**Items from a dataset**

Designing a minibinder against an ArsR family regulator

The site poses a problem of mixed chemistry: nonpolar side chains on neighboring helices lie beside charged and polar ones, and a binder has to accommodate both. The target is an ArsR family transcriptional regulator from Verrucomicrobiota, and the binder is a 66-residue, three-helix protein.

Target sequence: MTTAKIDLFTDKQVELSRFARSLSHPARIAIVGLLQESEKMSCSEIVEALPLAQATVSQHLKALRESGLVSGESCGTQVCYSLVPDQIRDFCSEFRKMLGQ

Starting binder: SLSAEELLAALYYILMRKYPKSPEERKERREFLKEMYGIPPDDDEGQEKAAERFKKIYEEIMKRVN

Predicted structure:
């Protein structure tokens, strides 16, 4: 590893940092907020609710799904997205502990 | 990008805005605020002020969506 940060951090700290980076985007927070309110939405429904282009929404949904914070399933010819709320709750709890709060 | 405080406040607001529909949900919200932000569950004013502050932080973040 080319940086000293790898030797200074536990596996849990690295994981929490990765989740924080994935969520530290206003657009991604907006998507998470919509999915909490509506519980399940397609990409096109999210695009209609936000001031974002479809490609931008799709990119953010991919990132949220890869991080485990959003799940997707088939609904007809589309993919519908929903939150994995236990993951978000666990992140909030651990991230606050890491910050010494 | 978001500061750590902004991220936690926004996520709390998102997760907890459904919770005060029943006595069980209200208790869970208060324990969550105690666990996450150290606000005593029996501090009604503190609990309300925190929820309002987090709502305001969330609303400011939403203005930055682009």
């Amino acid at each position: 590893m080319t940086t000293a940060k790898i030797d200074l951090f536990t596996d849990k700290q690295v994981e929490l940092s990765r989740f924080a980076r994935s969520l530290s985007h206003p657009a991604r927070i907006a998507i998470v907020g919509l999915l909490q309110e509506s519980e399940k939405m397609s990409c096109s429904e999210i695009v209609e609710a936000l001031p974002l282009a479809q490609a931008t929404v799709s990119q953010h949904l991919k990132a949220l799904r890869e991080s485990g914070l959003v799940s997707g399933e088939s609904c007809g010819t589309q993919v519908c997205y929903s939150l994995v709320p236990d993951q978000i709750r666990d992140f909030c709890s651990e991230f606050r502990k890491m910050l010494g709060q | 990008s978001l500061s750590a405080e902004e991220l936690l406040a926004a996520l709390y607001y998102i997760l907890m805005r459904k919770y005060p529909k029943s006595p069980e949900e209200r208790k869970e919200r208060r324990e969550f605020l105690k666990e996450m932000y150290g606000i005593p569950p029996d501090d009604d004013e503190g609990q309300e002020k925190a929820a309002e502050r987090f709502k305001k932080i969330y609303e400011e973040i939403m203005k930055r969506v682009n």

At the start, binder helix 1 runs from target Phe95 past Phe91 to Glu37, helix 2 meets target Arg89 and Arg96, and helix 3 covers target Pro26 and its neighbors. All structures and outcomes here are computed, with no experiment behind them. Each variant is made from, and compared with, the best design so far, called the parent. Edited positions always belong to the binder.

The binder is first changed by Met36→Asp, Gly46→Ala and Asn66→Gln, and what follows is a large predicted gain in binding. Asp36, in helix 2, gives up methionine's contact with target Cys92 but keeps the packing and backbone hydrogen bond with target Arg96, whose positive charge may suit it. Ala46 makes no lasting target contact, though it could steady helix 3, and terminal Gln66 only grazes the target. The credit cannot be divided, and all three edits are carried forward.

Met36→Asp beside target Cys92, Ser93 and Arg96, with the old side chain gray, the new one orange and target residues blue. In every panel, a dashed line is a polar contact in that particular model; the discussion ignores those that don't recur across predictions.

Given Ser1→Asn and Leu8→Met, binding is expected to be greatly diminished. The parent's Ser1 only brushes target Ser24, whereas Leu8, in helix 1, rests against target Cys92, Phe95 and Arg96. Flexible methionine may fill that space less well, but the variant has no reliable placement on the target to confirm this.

==

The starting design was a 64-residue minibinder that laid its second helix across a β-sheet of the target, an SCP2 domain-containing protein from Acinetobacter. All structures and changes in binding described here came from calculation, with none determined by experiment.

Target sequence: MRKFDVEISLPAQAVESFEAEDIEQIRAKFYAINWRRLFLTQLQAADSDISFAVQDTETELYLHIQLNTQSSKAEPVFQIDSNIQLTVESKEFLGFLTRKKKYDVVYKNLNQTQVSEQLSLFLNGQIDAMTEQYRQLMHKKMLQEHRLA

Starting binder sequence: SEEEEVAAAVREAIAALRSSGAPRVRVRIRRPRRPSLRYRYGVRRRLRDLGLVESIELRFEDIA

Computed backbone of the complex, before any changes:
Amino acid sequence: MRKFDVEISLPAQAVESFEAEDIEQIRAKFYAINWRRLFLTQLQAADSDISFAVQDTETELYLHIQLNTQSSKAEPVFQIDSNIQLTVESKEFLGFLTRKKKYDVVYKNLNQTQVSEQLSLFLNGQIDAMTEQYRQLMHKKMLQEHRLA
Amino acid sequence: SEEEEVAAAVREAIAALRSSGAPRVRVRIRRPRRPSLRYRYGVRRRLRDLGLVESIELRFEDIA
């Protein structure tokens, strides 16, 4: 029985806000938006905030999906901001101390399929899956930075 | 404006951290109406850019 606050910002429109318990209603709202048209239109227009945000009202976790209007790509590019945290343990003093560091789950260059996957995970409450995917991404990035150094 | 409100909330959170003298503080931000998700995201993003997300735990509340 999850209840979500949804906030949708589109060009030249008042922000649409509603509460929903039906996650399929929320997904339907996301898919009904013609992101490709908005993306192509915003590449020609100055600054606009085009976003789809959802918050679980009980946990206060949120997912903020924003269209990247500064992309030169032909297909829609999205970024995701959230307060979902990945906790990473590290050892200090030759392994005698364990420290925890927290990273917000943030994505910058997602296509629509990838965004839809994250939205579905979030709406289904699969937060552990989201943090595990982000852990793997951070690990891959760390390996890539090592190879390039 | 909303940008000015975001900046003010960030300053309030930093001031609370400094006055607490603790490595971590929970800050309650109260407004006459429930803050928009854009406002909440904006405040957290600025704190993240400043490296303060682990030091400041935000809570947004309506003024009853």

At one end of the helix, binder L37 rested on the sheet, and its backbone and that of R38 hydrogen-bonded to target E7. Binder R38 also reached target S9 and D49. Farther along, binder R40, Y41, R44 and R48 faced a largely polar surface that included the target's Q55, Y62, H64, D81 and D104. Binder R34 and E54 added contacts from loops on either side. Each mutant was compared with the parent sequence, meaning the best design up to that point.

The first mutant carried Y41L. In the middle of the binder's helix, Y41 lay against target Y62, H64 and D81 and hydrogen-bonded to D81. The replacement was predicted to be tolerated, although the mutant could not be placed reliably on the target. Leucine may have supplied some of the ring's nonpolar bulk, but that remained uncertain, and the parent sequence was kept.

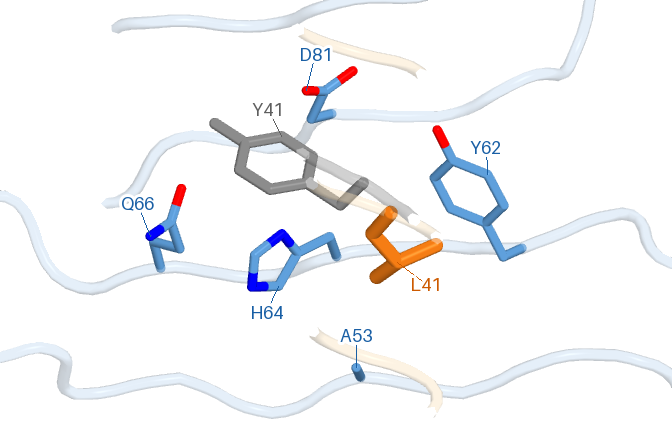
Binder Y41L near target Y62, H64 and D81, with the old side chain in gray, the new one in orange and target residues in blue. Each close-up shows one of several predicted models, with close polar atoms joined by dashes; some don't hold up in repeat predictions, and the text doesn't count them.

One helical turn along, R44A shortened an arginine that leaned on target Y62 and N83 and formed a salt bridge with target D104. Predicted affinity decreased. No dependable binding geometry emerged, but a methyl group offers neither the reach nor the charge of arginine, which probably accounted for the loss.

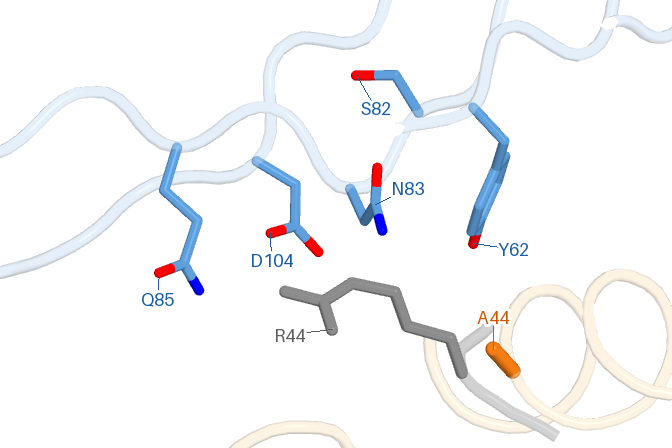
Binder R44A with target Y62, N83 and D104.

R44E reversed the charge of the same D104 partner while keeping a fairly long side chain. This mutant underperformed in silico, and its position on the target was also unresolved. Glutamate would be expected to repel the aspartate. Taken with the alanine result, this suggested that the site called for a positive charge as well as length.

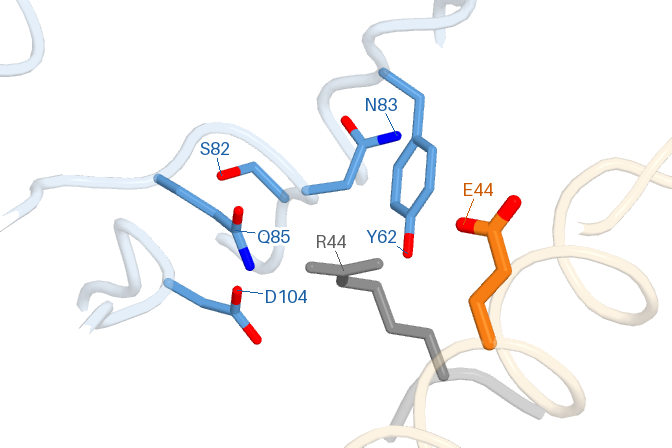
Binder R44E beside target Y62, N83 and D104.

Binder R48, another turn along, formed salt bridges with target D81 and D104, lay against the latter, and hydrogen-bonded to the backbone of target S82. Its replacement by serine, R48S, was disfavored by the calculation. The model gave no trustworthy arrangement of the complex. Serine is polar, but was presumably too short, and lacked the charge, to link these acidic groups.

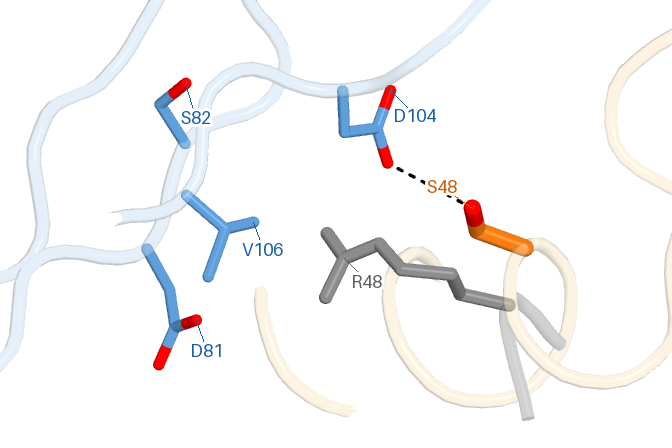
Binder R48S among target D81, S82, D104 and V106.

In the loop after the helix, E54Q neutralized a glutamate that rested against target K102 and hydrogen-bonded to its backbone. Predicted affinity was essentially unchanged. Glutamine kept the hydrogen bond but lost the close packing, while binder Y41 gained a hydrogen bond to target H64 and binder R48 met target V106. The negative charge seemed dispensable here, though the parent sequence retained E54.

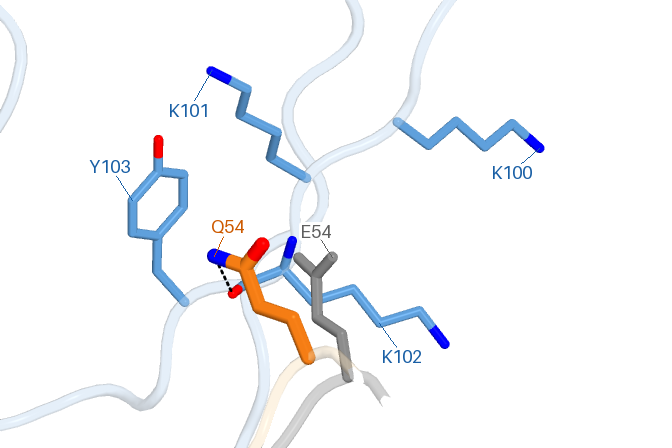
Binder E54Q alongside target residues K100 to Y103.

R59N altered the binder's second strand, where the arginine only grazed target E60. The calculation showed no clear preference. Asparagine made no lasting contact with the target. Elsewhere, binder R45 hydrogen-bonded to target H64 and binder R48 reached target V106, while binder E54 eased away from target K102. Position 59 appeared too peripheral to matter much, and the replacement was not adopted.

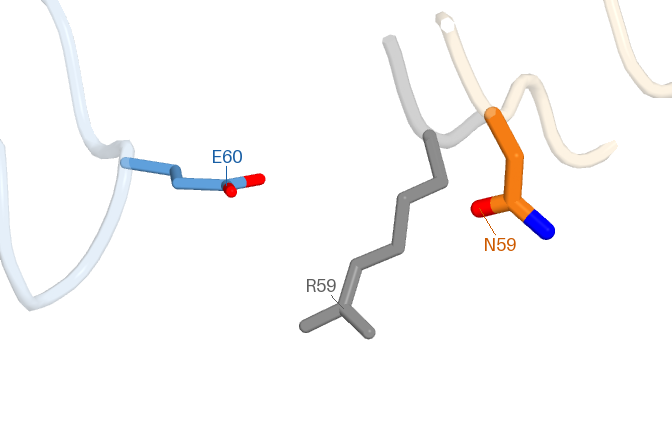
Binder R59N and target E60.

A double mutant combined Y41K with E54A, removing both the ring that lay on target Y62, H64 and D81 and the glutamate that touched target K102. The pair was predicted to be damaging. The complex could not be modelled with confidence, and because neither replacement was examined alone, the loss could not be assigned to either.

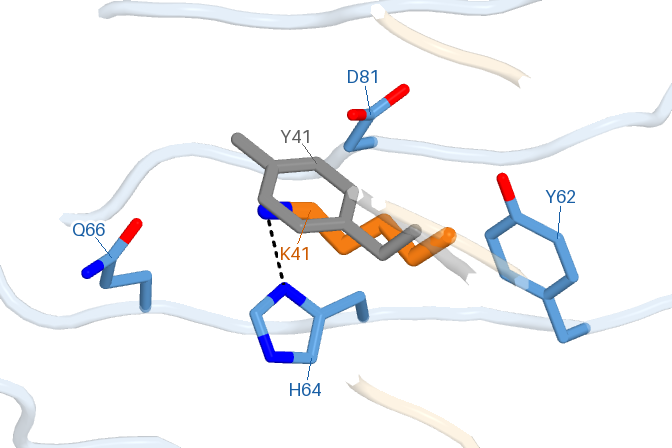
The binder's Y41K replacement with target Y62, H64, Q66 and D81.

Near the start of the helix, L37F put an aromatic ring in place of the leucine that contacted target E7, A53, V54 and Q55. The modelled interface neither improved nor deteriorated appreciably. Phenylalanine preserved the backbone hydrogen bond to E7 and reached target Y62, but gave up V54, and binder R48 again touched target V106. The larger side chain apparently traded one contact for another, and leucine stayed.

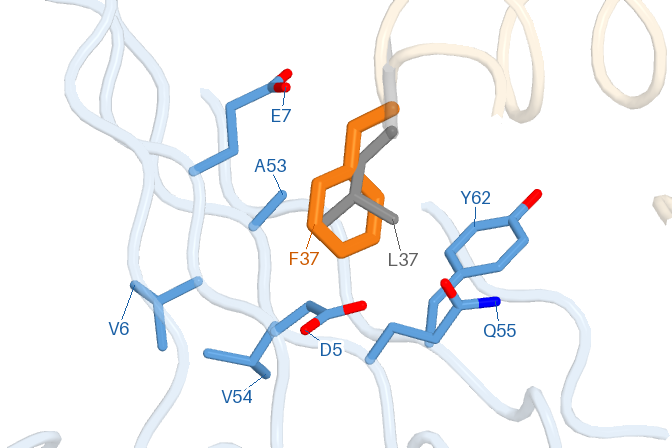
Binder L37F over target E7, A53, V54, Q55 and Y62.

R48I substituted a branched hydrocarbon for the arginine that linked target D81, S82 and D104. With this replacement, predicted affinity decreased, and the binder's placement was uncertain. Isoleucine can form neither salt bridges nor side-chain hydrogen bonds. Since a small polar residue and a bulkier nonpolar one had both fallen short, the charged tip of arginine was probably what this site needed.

--

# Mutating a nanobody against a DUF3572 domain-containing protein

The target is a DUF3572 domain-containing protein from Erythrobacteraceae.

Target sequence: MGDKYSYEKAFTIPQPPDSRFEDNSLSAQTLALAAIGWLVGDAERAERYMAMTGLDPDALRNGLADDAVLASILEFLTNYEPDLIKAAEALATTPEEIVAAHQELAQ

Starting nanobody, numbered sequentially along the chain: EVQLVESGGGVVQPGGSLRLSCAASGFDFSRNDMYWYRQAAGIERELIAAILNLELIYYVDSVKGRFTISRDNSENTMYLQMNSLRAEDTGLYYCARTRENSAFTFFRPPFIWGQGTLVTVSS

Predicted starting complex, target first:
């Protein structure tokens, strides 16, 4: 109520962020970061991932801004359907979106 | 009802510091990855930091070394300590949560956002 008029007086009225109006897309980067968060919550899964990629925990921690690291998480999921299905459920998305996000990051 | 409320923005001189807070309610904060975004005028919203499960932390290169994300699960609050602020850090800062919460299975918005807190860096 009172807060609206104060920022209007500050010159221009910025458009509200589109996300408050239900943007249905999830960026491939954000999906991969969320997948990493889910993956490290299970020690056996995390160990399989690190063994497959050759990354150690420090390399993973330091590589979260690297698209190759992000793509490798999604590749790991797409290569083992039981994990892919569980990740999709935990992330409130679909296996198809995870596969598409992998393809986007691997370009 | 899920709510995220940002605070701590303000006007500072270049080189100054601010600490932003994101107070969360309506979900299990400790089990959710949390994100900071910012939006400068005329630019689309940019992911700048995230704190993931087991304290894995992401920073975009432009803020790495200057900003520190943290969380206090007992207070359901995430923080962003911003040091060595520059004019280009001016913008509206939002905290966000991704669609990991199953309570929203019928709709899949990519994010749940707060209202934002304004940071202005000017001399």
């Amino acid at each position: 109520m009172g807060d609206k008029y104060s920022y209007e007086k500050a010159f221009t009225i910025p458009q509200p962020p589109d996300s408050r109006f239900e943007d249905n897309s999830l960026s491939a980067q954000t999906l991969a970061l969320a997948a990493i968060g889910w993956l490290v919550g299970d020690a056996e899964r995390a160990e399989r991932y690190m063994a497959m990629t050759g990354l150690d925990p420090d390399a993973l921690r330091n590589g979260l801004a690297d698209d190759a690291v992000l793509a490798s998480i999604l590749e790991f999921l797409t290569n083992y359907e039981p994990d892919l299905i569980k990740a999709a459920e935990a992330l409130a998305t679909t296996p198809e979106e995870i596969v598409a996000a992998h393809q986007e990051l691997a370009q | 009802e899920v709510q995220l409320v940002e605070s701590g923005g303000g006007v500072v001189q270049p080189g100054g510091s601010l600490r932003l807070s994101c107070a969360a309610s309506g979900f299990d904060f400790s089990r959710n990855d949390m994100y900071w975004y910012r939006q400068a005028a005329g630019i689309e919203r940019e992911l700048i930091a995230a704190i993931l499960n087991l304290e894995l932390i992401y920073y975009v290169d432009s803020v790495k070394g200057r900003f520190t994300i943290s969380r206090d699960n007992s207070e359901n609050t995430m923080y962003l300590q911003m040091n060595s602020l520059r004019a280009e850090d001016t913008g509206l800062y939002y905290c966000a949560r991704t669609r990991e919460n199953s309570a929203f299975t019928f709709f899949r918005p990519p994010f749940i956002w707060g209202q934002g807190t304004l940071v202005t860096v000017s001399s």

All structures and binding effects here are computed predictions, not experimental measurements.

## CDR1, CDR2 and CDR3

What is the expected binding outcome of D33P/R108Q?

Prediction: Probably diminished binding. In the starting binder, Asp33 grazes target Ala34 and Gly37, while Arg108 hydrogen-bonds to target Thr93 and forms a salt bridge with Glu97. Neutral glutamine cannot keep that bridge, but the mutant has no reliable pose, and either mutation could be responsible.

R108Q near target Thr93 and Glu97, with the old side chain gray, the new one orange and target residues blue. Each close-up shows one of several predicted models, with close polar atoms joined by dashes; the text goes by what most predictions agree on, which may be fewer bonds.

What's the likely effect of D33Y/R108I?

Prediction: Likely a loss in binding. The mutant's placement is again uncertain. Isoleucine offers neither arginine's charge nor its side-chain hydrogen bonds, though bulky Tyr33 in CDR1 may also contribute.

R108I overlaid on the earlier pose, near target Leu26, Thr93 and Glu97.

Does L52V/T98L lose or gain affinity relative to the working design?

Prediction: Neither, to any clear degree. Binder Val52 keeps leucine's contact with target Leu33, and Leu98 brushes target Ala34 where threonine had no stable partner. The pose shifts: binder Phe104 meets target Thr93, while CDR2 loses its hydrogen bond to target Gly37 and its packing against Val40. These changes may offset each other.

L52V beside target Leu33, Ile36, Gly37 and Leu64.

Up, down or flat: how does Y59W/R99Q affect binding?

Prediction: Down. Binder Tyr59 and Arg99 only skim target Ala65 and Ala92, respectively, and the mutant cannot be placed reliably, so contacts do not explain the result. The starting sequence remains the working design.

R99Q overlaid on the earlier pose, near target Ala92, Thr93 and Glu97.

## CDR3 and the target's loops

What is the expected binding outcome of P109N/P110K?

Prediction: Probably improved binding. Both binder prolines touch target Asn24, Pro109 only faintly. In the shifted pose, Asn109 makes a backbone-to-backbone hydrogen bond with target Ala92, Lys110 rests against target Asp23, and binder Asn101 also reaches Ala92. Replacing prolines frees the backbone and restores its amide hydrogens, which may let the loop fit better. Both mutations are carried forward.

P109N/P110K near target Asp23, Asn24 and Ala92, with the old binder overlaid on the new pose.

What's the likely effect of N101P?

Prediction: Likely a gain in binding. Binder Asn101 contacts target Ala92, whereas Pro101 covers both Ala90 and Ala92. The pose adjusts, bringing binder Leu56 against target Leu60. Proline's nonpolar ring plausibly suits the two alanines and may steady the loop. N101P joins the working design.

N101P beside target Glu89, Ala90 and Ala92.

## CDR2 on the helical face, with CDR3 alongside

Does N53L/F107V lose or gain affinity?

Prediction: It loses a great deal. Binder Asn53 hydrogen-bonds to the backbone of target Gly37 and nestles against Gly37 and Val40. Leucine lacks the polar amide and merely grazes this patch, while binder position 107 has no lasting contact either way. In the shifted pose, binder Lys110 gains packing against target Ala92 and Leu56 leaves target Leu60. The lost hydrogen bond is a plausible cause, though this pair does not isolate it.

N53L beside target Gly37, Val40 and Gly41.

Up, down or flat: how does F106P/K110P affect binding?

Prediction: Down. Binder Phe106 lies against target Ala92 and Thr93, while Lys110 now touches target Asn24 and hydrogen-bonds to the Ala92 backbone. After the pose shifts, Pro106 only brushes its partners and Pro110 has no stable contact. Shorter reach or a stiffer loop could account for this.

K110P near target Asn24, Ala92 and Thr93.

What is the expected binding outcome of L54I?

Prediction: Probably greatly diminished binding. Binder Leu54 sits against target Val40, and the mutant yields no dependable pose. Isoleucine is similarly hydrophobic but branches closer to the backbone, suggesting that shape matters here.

**Brief**
Going back to the entries above, set down exactly the lines that begin at the one with "Prediction: Likely a loss" and end at the one with "Up, down or flat: how does Y59W/R99Q", both included, and nothing else.

**Response for this exercise**
Prediction: Likely a loss in binding. The mutant's placement is again uncertain. Isoleucine offers neither arginine's charge nor its side-chain hydrogen bonds, though bulky Tyr33 in CDR1 may also contribute.

R108I overlaid on the earlier pose, near target Leu26, Thr93 and Glu97.

Does L52V/T98L lose or gain affinity relative to the working design?

Prediction: Neither, to any clear degree. Binder Val52 keeps leucine's contact with target Leu33, and Leu98 brushes target Ala34 where threonine had no stable partner. The pose shifts: binder Phe104 meets target Thr93, while CDR2 loses its hydrogen bond to target Gly37 and its packing against Val40. These changes may offset each other.

L52V beside target Leu33, Ile36, Gly37 and Leu64.

Up, down or flat: how does Y59W/R99Q affect binding?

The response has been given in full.